> **TASK OBJECTIVE**: For this exercise, copy out each line of the material below that includes "positions".

===== DATASET CONTENT

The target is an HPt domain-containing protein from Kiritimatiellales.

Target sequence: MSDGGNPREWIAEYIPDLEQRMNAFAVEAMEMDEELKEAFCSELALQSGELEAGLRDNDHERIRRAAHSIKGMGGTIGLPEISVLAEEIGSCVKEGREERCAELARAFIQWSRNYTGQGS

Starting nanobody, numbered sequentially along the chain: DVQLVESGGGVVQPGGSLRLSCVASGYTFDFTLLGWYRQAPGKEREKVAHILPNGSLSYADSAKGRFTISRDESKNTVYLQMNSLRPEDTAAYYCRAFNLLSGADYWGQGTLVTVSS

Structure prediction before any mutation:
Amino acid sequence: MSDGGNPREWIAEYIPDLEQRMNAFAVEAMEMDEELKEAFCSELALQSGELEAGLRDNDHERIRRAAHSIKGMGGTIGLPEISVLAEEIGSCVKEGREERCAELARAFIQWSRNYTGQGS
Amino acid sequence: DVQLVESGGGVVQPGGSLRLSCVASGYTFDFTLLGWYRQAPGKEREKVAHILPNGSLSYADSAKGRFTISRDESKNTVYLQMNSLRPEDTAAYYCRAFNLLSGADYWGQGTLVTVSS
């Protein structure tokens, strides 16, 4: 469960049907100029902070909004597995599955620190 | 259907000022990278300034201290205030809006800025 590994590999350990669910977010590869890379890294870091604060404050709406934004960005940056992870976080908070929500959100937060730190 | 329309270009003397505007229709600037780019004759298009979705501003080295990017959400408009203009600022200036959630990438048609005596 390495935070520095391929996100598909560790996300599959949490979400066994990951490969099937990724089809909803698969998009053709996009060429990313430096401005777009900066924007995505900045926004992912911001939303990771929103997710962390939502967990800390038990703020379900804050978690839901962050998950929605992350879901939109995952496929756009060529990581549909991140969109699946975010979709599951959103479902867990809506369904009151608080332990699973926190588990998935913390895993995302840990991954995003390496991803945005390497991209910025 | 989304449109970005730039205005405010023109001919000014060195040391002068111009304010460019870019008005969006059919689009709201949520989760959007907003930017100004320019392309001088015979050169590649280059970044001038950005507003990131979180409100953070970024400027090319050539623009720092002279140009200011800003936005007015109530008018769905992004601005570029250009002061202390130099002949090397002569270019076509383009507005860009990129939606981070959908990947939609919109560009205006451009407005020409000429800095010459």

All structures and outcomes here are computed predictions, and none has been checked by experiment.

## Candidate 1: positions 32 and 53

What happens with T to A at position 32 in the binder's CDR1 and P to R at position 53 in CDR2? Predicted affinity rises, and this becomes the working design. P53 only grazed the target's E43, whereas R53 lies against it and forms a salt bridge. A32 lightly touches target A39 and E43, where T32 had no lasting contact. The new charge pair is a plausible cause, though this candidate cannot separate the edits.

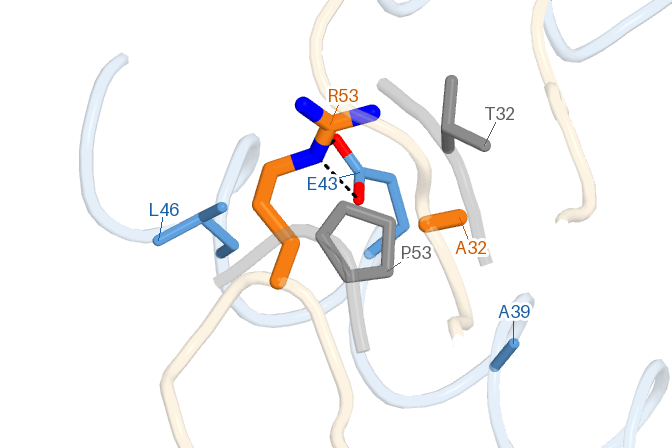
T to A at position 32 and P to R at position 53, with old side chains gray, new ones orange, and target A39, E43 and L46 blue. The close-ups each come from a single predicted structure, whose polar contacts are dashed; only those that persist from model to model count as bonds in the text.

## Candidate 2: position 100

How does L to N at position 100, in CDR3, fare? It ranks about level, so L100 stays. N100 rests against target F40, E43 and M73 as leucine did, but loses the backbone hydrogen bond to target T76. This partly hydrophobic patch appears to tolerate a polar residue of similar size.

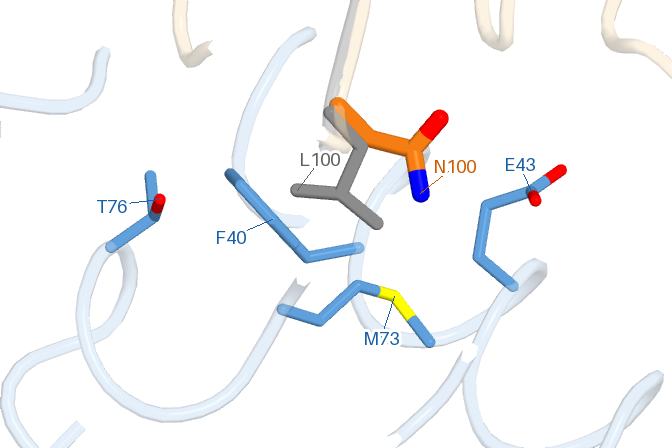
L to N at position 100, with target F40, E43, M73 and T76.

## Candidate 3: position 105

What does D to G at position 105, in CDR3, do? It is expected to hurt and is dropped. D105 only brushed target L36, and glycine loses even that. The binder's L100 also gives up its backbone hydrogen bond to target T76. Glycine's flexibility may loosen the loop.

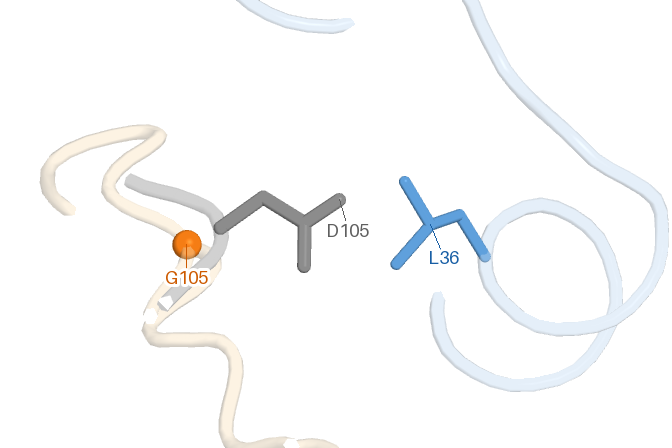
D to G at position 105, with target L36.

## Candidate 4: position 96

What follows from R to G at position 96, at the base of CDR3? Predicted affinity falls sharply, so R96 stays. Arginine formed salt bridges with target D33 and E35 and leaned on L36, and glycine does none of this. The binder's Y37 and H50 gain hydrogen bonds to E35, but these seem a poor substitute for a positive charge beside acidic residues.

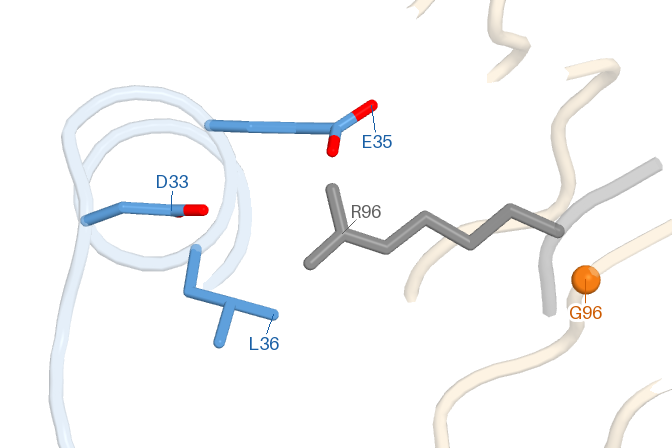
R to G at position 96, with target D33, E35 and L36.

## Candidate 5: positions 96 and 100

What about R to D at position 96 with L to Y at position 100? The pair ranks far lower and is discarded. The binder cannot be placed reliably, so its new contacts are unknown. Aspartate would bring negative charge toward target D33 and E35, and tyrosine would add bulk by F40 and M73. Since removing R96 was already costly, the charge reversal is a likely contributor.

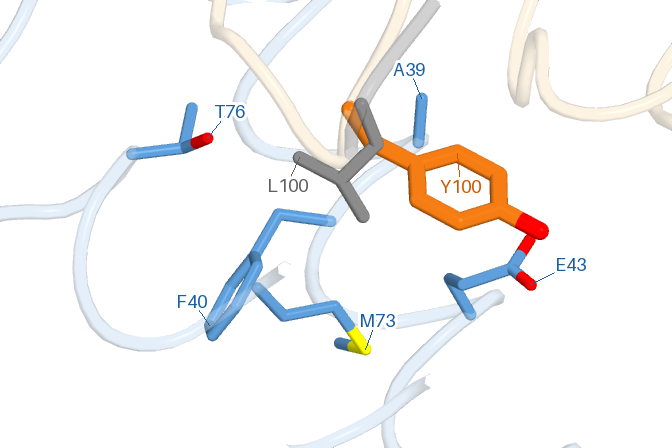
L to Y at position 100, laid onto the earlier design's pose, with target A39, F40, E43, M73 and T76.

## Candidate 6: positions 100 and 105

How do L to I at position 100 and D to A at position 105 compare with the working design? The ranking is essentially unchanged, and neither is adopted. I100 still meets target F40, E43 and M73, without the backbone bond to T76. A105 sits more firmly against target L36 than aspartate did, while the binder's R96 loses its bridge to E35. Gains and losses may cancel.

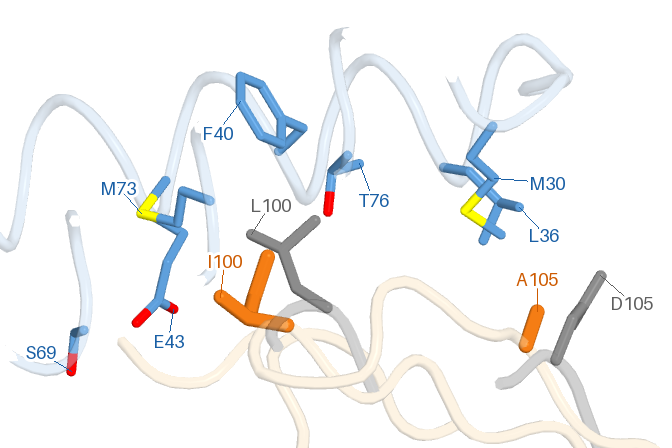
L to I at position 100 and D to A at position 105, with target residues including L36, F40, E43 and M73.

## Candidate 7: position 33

==========

> **FINISHED EXERCISE**:
## Candidate 1: positions 32 and 53
## Candidate 5: positions 96 and 100
## Candidate 6: positions 100 and 105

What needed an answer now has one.